Friday, January 23, 2015

Mrs Wilde diagnosed? Nah.

TeaAtTrianon links to a UK Guardian article on Mrs Oscar Wilde, saying that some South African doc has written an article saying she had Multiple Sclerosis not neurosyphilis of the spine.
color me skeptical.

Syphilis was called "the Great imitator" and few modern docs have seen tertiary syphilis. Ironically, one of the doctors penning the original article being reviewed is a South African. Now, one does see tertiary syphilis there, mainly because their social policies separated the men in mines and factories from their wives. Yet one does not see MS in black Africans. I believe the rate in white Africans is the same as in Europeans, but I'd have to look that up to be sure. So why does this doc have expertise in both diseases, since the populations are different and the diseases are treated by different subspecialists? (One, infectious disease specialist the other Neurologists).

Neurosyphilis was common back then, including spinal versions where only the spine was affected...and neuropathic pain and paralysis from heavy metal poisoning from medicines used to treat these diseases was also a problem. (some doctors think Isaak Dineson's leg pains and paralysis was from her treatment, not her syphilis, for example)...

Since the saying in medicine is "When you hear hoofbeats, think horses, not zebras", let me doubt the MS diagnosis, although I don't have access to all the symptoms, headache is not a symptom of MS, and I didn't see any reference to blindness or arm symptoms, which is seen in that disease. But without access to the original article, I can't be sure.

See the book Shakespeare's tremor and Orwell's cough.

which discusses the mercury neurotoxicity from treating "the great pox".

Modern docs tend to shy away from these things, yet one wonders how much of the eccentricities of folks like Henry VIII or Ivan the terrible were heavy metal problems.

And of course, the deterioration of Nietze, whose writings resemble one in a manic phase of bipolar disease, were probably from the manic phase of neurosyphillis, which slowly deteriorated into dementia and paralysis.

Ironic, isn't it, that the philosophy of the modern world and the philosophy of the Nazis might be from a diseased mind?

Lots of denial here: I've even  read that his Nazi sister "edited" the writings to support Hitler's ideas. Well, maybe she did, but she wasn't that talented, so the ideas were still his. She seemed to be narcissitic, not demented...

And the modern physicians often get headlines by pointing to exotic rare diseases as the cause of something. For example, the black plague, diagnosed as "ebola", or the plague of Athens, which turned out to probably be typhoid, being something else. Disease in the past often didn't look like it does now, which also confuses matters.

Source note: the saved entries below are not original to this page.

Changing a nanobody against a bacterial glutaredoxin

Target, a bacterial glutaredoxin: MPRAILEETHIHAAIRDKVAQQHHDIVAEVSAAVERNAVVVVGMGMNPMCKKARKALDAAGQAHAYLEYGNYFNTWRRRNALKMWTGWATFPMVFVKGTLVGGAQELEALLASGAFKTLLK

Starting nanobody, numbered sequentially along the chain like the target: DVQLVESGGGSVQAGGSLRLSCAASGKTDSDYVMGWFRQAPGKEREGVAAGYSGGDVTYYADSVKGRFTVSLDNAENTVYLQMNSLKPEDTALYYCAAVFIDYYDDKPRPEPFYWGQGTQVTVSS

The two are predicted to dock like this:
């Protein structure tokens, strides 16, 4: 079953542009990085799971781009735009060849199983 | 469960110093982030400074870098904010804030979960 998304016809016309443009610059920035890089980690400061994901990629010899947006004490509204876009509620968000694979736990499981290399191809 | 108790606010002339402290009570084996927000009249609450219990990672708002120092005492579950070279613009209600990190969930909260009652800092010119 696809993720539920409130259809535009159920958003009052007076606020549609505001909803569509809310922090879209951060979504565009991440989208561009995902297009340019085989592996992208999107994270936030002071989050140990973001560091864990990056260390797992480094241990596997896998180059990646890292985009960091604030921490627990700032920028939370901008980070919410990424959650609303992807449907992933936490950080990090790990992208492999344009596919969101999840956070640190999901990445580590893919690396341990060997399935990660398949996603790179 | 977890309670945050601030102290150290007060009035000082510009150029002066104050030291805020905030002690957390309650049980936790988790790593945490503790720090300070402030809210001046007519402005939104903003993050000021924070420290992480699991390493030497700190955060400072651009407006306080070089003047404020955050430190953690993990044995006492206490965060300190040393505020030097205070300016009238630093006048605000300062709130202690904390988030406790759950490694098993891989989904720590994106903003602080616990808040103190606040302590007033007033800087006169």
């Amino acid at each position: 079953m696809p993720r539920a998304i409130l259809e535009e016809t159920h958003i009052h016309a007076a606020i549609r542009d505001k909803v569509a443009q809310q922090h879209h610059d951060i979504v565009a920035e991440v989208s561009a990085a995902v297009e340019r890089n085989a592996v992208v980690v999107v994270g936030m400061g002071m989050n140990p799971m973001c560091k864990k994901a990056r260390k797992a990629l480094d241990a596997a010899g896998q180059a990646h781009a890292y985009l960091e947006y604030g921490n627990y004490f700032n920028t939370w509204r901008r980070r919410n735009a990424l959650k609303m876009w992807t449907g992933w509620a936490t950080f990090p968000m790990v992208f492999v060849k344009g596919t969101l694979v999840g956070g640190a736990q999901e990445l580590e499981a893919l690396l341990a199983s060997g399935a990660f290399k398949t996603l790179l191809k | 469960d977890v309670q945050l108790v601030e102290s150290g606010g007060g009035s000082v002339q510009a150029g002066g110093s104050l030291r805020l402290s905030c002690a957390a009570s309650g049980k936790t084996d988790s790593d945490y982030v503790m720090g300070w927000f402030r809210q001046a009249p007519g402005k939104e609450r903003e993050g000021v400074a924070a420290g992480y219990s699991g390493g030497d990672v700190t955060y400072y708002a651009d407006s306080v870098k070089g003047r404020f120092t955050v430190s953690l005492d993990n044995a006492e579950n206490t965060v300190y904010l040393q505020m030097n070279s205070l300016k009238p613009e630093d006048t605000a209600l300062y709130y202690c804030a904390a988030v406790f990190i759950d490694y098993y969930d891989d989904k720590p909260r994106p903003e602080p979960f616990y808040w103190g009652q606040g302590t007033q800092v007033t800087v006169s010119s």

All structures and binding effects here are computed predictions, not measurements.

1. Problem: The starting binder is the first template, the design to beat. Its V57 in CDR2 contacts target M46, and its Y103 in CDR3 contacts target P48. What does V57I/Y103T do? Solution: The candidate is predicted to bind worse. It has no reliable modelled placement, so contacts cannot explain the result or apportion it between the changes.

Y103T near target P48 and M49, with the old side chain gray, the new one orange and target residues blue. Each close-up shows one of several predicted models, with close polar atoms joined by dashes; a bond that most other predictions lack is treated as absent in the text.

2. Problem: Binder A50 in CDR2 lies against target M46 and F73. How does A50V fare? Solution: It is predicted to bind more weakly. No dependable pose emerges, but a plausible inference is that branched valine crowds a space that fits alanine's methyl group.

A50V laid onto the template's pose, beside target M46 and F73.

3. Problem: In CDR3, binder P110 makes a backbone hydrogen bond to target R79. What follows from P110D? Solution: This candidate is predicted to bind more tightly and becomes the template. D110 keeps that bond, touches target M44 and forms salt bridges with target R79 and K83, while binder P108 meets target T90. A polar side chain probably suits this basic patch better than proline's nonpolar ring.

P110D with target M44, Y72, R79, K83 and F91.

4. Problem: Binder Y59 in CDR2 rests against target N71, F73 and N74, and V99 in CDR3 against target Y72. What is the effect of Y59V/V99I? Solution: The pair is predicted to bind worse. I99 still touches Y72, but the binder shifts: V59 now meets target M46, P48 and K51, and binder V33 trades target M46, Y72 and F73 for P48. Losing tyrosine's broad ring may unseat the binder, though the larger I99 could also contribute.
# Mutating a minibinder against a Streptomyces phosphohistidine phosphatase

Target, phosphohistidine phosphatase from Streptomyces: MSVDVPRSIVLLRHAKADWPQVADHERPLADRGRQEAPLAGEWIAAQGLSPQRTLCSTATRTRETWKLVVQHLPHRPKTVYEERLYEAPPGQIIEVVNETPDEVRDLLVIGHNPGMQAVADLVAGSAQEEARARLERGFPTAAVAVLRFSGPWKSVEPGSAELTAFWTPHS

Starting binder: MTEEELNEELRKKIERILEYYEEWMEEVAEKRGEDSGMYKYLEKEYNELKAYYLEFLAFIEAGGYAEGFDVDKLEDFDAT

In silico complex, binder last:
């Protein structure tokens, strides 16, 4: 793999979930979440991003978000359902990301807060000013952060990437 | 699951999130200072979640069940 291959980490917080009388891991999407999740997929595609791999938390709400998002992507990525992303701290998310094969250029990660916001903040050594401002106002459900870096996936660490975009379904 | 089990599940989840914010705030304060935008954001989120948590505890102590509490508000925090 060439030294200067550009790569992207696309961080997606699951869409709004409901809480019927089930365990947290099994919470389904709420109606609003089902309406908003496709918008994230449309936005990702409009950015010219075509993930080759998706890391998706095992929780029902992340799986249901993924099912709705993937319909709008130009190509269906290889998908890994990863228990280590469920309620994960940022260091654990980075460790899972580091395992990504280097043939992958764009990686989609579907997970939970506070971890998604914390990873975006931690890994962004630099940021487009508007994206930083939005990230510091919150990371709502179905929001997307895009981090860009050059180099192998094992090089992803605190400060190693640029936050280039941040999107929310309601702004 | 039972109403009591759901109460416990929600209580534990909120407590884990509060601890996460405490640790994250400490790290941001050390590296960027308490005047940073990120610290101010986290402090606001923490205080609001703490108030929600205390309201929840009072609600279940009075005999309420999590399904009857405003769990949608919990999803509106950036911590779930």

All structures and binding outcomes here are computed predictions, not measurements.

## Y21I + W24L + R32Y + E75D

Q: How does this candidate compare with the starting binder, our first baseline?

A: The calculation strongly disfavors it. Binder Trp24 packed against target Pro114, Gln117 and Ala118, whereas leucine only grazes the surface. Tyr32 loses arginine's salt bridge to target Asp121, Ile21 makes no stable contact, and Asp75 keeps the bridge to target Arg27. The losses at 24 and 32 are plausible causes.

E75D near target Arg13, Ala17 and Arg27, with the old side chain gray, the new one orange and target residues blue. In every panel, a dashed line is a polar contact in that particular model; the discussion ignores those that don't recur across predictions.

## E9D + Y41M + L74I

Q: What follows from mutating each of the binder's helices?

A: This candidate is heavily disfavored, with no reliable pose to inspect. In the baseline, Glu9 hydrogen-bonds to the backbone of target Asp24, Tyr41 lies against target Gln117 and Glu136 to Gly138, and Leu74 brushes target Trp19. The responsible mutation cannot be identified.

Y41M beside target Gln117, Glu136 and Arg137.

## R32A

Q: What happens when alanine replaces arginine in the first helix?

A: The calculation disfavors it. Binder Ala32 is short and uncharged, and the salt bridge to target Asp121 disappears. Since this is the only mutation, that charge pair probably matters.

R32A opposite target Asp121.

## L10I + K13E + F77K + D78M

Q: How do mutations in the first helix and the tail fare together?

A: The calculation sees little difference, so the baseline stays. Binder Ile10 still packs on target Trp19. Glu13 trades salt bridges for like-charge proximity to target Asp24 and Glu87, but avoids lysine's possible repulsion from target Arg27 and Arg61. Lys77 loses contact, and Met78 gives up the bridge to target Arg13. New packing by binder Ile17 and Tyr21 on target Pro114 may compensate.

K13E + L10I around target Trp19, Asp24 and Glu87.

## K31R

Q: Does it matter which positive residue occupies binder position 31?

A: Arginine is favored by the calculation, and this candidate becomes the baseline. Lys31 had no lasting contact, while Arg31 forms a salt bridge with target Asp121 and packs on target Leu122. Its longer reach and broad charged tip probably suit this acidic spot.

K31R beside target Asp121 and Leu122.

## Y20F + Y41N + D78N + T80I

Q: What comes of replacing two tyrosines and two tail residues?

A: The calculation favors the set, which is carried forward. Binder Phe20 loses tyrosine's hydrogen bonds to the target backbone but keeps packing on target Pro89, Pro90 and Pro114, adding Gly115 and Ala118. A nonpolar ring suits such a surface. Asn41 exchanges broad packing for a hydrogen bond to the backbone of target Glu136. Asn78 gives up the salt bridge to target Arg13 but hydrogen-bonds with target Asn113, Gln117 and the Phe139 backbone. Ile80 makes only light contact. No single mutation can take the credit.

The evolution of syphilis to a more "benign" disease for example is well known.

Of course, rare diseases do occur: Polio is almost eradicated, but with the Mullahs reading the UKGuardian and other papers insisting polio vaccine causes ____ (fill in blanks with favorite problem) we now see almost as many cases of mutated Oral polio virus (in a tiny percentage of those given OPV, the weakened virus mutates back to full strength, and can infect those in contact with the child. Given the large populations of unvaccinated kids, this has caused outbreaks of polio in Africa and Pakistan). And now, in the US, a variation is found in another enterovirus causing paralysis in rare cases.

That hasn't gotten publicity of course except on right wing blogs, since there is some suspicion that it came up from Central America with the children illegal immigrants who obeyed Obama's policy to come quickly and get in free before President Cruz gets elected.

one more thing: One quack decided it was her gynecology problem causing the problem, and Mrs. W died of surgery. Well, that implies she had adhesions and chronic pelvic pain from PID (Untreated gonorrhea). That disease, however, doesn't cause paralysis, but points to the fact she might also have had syphilis.

Or maybe he decided her problems were psychological, and could be cured by hysterectomy. Given my problems with ovarian cysts and "raging hormones" there is a little truth in that statement, but a lot of this was Freud's influence too.

Indeed, Freud got into trouble when some quack influenced him to think that nasal problems were sexual and almost killed one of Freud's patients in a surgical procedure.

Freud is still seen as a pioneer scientist, but the truth is that most of his theories are philosophical, not scientific, and few psychiatrists do psychotherapy anymore, since drugs work faster and more efficiently for such things.